Start at the first line of the listing below. Write out each line exactly, stopping after the one that contains "structure tokens, strides".

►

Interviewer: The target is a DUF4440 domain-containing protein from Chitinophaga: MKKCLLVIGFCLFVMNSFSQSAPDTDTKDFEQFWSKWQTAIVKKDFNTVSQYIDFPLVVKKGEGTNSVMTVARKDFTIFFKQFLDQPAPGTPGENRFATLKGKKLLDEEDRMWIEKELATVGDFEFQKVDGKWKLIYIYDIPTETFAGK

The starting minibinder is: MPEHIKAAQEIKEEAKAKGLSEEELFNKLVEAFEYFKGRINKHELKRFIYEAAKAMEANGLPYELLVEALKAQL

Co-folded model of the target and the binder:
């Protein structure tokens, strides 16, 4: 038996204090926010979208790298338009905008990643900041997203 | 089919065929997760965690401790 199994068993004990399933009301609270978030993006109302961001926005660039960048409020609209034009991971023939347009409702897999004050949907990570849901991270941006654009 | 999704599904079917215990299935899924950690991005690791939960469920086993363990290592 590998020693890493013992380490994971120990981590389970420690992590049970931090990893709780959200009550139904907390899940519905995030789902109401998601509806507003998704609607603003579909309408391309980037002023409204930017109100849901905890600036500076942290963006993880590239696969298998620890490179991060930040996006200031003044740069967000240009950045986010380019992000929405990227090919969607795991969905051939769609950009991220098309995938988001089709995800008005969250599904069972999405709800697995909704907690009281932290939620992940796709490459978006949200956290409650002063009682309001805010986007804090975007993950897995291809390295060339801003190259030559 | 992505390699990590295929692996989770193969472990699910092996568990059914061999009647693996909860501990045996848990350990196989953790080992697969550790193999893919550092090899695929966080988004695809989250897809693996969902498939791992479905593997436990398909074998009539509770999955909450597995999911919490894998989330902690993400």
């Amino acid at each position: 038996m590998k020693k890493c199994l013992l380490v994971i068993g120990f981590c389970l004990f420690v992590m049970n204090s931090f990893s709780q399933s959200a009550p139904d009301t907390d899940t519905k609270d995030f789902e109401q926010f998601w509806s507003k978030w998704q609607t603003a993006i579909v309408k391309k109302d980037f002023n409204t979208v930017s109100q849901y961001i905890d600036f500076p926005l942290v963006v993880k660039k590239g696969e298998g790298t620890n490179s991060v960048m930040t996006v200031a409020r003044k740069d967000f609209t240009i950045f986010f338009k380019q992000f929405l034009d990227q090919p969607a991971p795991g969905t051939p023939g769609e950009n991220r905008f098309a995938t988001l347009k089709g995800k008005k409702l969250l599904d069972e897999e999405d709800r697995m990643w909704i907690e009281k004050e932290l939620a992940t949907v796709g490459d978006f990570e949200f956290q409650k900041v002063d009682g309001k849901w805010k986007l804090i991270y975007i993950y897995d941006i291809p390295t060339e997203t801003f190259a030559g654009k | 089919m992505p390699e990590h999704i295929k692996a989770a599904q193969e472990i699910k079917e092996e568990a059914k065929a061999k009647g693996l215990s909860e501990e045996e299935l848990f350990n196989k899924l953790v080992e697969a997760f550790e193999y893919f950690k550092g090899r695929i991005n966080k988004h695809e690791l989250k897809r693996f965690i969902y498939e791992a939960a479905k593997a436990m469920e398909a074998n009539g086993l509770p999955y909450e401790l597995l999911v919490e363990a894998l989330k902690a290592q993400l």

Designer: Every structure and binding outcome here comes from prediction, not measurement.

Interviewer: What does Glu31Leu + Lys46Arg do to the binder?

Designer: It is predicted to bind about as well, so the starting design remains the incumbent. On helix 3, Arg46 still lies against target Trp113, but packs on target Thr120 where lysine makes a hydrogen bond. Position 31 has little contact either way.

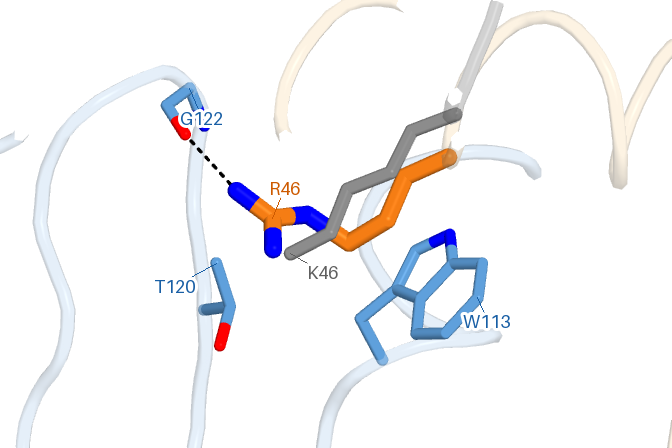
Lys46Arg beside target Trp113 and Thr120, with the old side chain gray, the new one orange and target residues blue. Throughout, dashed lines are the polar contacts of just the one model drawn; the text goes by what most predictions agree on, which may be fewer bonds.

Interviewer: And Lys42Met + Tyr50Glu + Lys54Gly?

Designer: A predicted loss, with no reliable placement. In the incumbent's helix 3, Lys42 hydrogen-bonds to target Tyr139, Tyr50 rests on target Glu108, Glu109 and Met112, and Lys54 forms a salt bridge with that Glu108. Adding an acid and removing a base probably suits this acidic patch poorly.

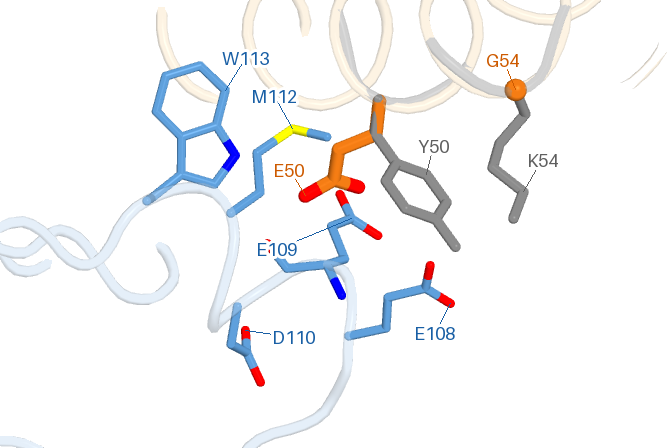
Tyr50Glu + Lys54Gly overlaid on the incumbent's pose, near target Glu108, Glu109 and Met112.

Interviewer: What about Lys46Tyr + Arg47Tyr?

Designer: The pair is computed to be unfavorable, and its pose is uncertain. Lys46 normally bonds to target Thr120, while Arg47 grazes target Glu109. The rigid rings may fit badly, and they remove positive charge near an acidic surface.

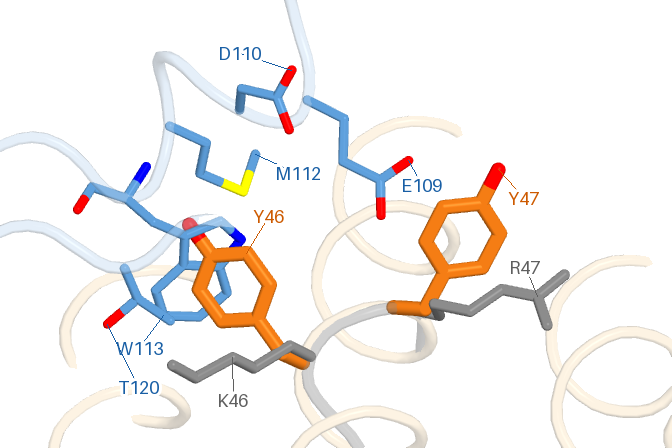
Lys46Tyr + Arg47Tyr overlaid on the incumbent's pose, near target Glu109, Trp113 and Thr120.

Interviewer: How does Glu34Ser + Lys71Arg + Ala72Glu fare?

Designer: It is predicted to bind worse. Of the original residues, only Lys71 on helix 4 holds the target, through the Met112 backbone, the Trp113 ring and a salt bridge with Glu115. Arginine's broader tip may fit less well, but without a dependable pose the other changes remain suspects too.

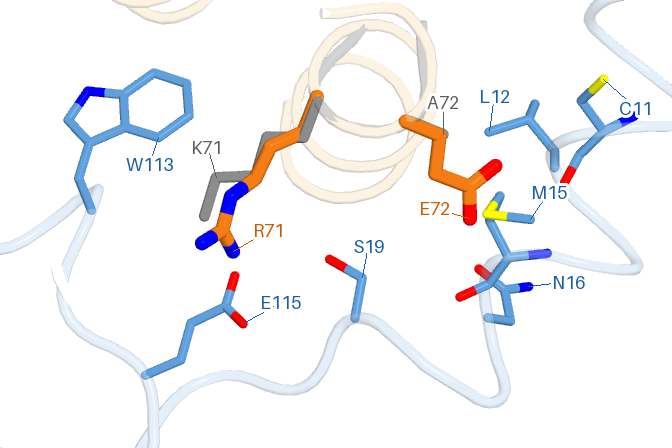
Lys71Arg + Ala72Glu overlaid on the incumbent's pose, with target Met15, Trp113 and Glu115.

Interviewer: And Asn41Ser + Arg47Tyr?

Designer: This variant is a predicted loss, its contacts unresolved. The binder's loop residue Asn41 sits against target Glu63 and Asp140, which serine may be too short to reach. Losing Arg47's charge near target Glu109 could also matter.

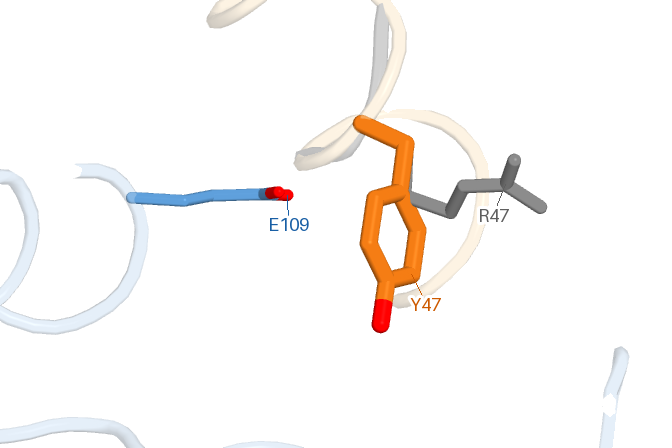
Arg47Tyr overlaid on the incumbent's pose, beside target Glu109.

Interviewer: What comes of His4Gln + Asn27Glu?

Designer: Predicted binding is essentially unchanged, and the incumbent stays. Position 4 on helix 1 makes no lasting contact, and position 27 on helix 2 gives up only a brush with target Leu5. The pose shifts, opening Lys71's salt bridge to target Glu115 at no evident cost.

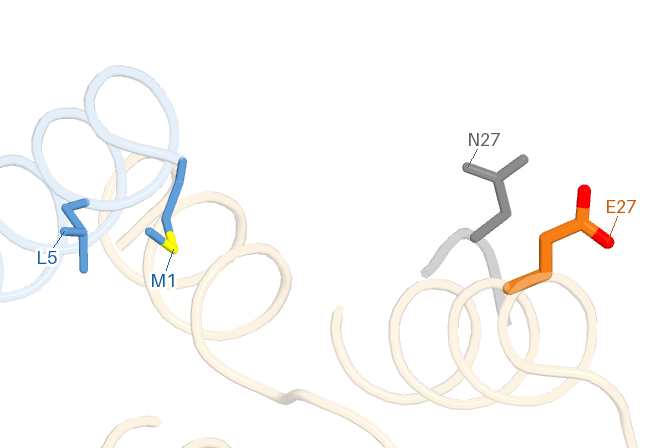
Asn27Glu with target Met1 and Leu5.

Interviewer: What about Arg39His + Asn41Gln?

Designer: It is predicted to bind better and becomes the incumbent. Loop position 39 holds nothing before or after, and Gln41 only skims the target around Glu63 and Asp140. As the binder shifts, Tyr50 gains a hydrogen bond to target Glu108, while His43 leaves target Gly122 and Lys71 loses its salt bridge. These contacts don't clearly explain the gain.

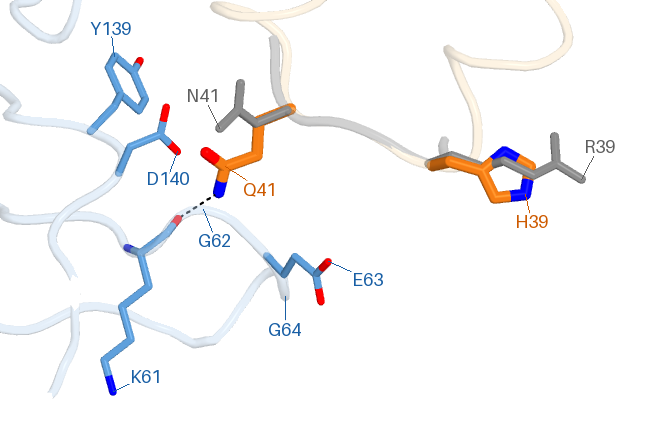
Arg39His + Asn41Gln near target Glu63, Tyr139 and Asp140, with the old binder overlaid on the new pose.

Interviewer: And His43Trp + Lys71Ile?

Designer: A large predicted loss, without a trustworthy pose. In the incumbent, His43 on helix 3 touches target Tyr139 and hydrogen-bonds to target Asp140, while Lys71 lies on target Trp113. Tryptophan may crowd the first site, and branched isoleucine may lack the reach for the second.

◄

**Result of this exercise**
Interviewer: The target is a DUF4440 domain-containing protein from Chitinophaga: MKKCLLVIGFCLFVMNSFSQSAPDTDTKDFEQFWSKWQTAIVKKDFNTVSQYIDFPLVVKKGEGTNSVMTVARKDFTIFFKQFLDQPAPGTPGENRFATLKGKKLLDEEDRMWIEKELATVGDFEFQKVDGKWKLIYIYDIPTETFAGK

The starting minibinder is: MPEHIKAAQEIKEEAKAKGLSEEELFNKLVEAFEYFKGRINKHELKRFIYEAAKAMEANGLPYELLVEALKAQL

Co-folded model of the target and the binder:
């Protein structure tokens, strides 16, 4: 038996204090926010979208790298338009905008990643900041997203 | 089919065929997760965690401790 199994068993004990399933009301609270978030993006109302961001926005660039960048409020609209034009991971023939347009409702897999004050949907990570849901991270941006654009 | 999704599904079917215990299935899924950690991005690791939960469920086993363990290592 590998020693890493013992380490994971120990981590389970420690992590049970931090990893709780959200009550139904907390899940519905995030789902109401998601509806507003998704609607603003579909309408391309980037002023409204930017109100849901905890600036500076942290963006993880590239696969298998620890490179991060930040996006200031003044740069967000240009950045986010380019992000929405990227090919969607795991969905051939769609950009991220098309995938988001089709995800008005969250599904069972999405709800697995909704907690009281932290939620992940796709490459978006949200956290409650002063009682309001805010986007804090975007993950897995291809390295060339801003190259030559 | 992505390699990590295929692996989770193969472990699910092996568990059914061999009647693996909860501990045996848990350990196989953790080992697969550790193999893919550092090899695929966080988004695809989250897809693996969902498939791992479905593997436990398909074998009539509770999955909450597995999911919490894998989330902690993400």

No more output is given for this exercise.